Trigonometric Identities: How to Find Cos x and Tan 2 x given Sin x = 2/√13

[Peter G.]

Hi,

I am given that, for π/2 < x < π, sin x = 2/√13

a) Find Cos x
b) Find tan 2 x

So, what I did was: I drew a triangle and found that the missing side was equal to 3. From then, I deduced that cos x was equal to 3/√13

The problem was however that the angle must lie between the values given above. What I did was I simply added a negative sign. Is that right?

For part b I did sin 2 x / cos 2 x = tan 2 x and solved. Is that right? I got a negative answer too, which makes sense in terms of the unit circle.

Thanks,
Peter

 

[Mark44]

Hi,

I am given that, for π/2 < x < π, sin x = 2/√13

a) Find Cos x
b) Find tan 2 x

So, what I did was: I drew a triangle and found that the missing side was equal to 3. From then, I deduced that cos x was equal to 3/√13

The problem was however that the angle must lie between the values given above. What I did was I simply added a negative sign. Is that right?

Yes.

For part b I did sin 2 x / cos 2 x = tan 2 x and solved. Is that right?

I don't think so. You know sin(x) and you have found cos(x), but you don't know sin(2x) or cos(2x).

Use the double angle identity for tangent: tan(2x) = 2tanx/(1 - tan²x).
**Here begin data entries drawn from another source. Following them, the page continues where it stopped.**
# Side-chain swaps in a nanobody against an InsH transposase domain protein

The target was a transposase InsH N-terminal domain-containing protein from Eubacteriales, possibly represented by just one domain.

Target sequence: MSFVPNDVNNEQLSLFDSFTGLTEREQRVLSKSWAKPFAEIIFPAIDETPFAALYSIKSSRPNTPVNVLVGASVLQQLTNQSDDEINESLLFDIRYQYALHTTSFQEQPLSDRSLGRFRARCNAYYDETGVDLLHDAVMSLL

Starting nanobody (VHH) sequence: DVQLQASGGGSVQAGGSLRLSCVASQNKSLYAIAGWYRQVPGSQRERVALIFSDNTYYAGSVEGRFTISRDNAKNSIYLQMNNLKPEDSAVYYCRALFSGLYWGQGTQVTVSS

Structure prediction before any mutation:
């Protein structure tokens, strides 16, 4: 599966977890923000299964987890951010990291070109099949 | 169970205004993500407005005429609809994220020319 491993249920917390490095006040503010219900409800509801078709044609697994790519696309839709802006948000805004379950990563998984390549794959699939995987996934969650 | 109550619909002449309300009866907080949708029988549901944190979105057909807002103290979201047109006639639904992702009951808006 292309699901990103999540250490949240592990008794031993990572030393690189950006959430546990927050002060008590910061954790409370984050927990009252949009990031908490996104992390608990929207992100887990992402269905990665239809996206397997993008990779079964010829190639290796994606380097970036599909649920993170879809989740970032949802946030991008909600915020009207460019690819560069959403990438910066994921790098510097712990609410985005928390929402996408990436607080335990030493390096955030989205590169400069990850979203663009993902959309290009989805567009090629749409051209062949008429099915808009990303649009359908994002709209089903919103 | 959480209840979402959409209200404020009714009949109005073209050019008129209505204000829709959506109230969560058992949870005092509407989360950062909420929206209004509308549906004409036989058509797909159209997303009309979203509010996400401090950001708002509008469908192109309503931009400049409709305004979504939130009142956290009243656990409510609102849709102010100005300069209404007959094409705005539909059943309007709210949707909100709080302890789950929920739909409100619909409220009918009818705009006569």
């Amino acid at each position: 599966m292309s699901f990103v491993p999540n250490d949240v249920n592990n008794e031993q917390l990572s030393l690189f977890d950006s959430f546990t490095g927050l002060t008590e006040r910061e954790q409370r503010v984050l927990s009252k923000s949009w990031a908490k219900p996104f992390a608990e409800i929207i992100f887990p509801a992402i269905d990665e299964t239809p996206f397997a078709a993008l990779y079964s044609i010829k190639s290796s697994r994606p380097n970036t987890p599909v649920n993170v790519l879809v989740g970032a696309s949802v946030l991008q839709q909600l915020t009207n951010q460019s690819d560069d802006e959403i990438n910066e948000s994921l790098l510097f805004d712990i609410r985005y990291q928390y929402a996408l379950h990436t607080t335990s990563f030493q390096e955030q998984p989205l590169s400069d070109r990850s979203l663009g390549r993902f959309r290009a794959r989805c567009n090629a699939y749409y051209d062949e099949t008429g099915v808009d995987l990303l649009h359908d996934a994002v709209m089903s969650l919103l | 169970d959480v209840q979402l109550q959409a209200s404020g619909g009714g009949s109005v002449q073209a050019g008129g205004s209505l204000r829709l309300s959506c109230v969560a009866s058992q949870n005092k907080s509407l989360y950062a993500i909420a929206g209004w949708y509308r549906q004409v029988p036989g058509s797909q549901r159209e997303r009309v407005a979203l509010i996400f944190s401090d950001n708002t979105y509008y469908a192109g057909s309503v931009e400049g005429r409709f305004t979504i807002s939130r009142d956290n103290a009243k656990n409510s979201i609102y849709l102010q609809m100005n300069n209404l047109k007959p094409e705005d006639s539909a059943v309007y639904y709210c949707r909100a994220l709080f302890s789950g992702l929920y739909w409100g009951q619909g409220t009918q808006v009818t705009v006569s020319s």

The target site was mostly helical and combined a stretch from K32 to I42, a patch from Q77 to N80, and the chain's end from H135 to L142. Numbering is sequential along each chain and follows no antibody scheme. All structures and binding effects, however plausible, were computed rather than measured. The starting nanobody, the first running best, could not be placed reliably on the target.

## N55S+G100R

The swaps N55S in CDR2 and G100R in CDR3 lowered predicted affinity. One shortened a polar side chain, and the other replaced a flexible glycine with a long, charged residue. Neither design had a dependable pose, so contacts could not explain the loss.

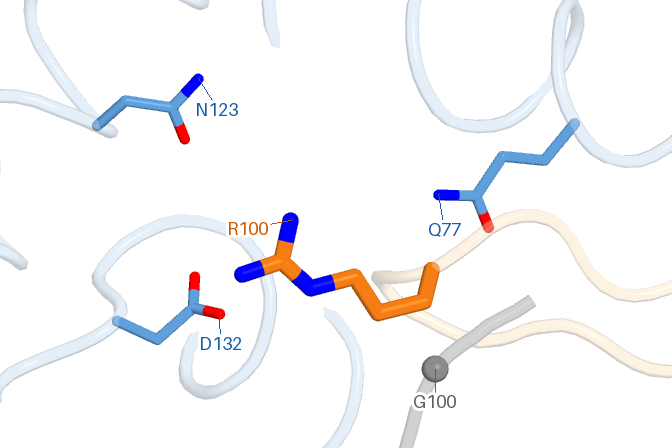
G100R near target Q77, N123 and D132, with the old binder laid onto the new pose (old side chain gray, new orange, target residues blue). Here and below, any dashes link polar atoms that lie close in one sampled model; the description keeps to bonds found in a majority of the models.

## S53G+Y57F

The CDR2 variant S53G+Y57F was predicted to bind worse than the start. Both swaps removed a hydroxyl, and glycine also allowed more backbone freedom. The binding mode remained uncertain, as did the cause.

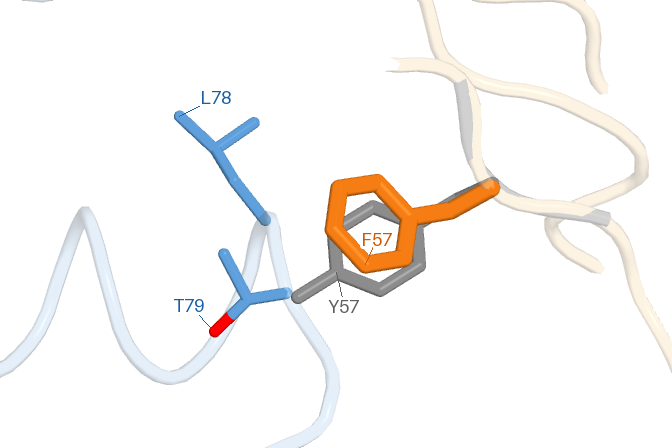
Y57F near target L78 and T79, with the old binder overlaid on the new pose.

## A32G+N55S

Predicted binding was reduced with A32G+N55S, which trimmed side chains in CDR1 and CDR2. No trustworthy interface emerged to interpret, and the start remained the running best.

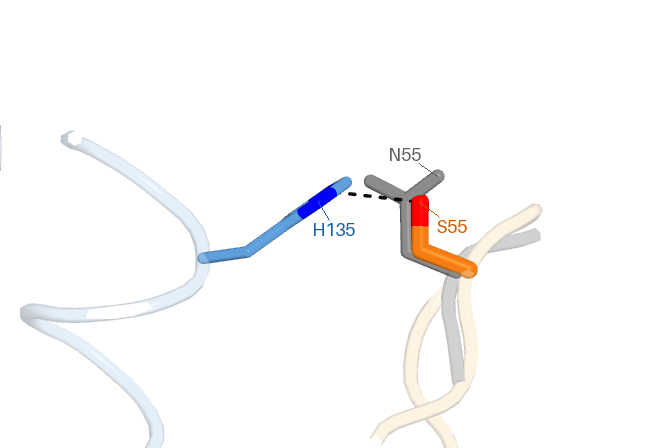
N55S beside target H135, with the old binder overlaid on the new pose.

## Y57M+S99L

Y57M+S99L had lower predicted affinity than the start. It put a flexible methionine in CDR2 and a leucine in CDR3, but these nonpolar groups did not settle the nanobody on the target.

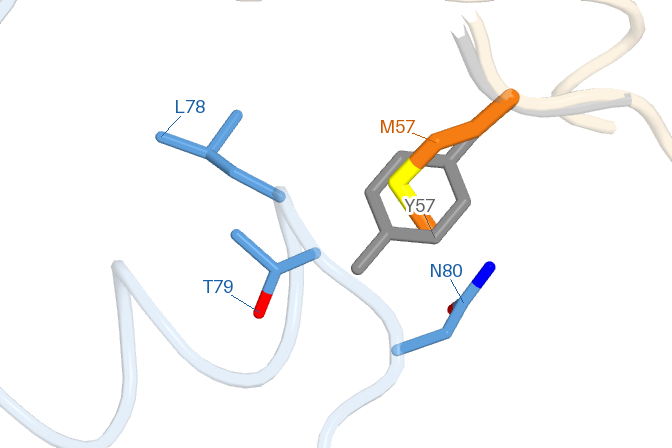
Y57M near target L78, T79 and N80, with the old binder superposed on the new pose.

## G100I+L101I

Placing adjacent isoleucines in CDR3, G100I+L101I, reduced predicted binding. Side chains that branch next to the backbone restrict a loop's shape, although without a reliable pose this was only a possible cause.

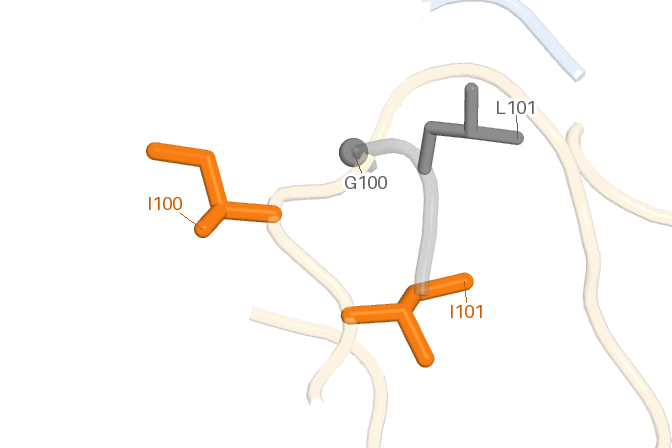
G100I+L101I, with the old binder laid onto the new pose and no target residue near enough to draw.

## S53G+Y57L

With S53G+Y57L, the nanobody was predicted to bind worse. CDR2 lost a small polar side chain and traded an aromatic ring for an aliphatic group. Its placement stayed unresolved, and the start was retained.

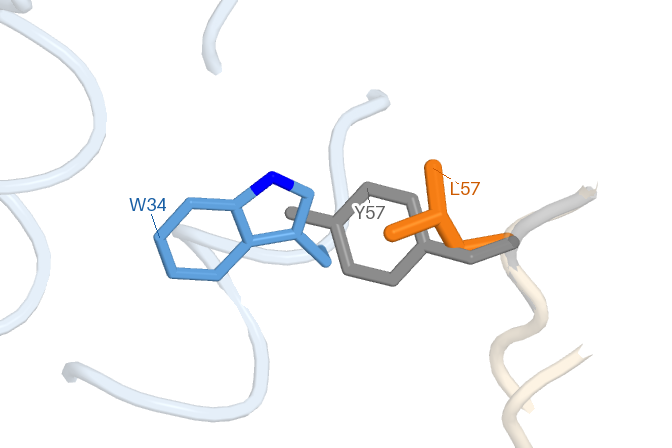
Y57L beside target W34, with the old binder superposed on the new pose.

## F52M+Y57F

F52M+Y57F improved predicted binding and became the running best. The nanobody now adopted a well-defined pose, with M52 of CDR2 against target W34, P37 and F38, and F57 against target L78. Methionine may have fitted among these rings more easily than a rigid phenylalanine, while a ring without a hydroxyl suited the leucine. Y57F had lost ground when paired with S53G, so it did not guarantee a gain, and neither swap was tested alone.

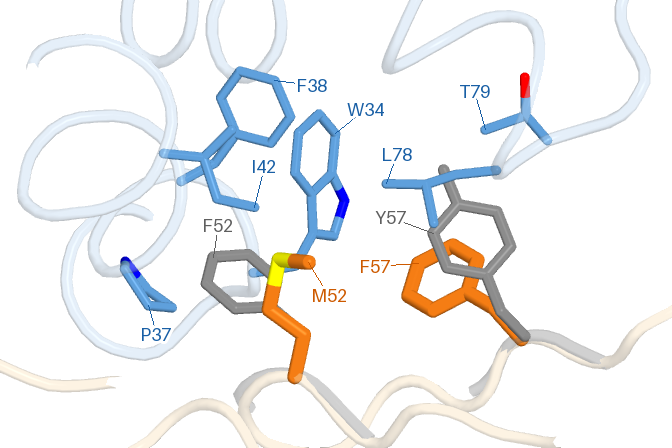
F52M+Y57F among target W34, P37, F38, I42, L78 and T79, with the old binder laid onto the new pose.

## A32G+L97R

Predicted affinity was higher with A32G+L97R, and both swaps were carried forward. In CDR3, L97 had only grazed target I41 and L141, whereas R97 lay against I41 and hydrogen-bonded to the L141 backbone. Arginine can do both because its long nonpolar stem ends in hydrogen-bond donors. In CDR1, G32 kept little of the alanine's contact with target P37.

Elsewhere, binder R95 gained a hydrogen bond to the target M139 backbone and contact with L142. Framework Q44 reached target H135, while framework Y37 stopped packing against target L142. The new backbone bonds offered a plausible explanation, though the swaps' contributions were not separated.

I got a negative answer too, which makes sense in terms of the unit circle.

Thanks,
Peter

 

[Peter G.]

Ah ok. I did the sin 2(x)/cos2(x) because I hadn't learned the tan identity and therefore didn't have it in my formula booklet. Maybe I had to know it and I didn't

Thanks!

 

[Mark44]

Actually, what you started to do would have worked. Since you know both sin(x) and cos(x) you could have used them to get sin(2x) and cos(2x), and then evaluated sin(2x)/cos(2x). What I suggested is just more direct.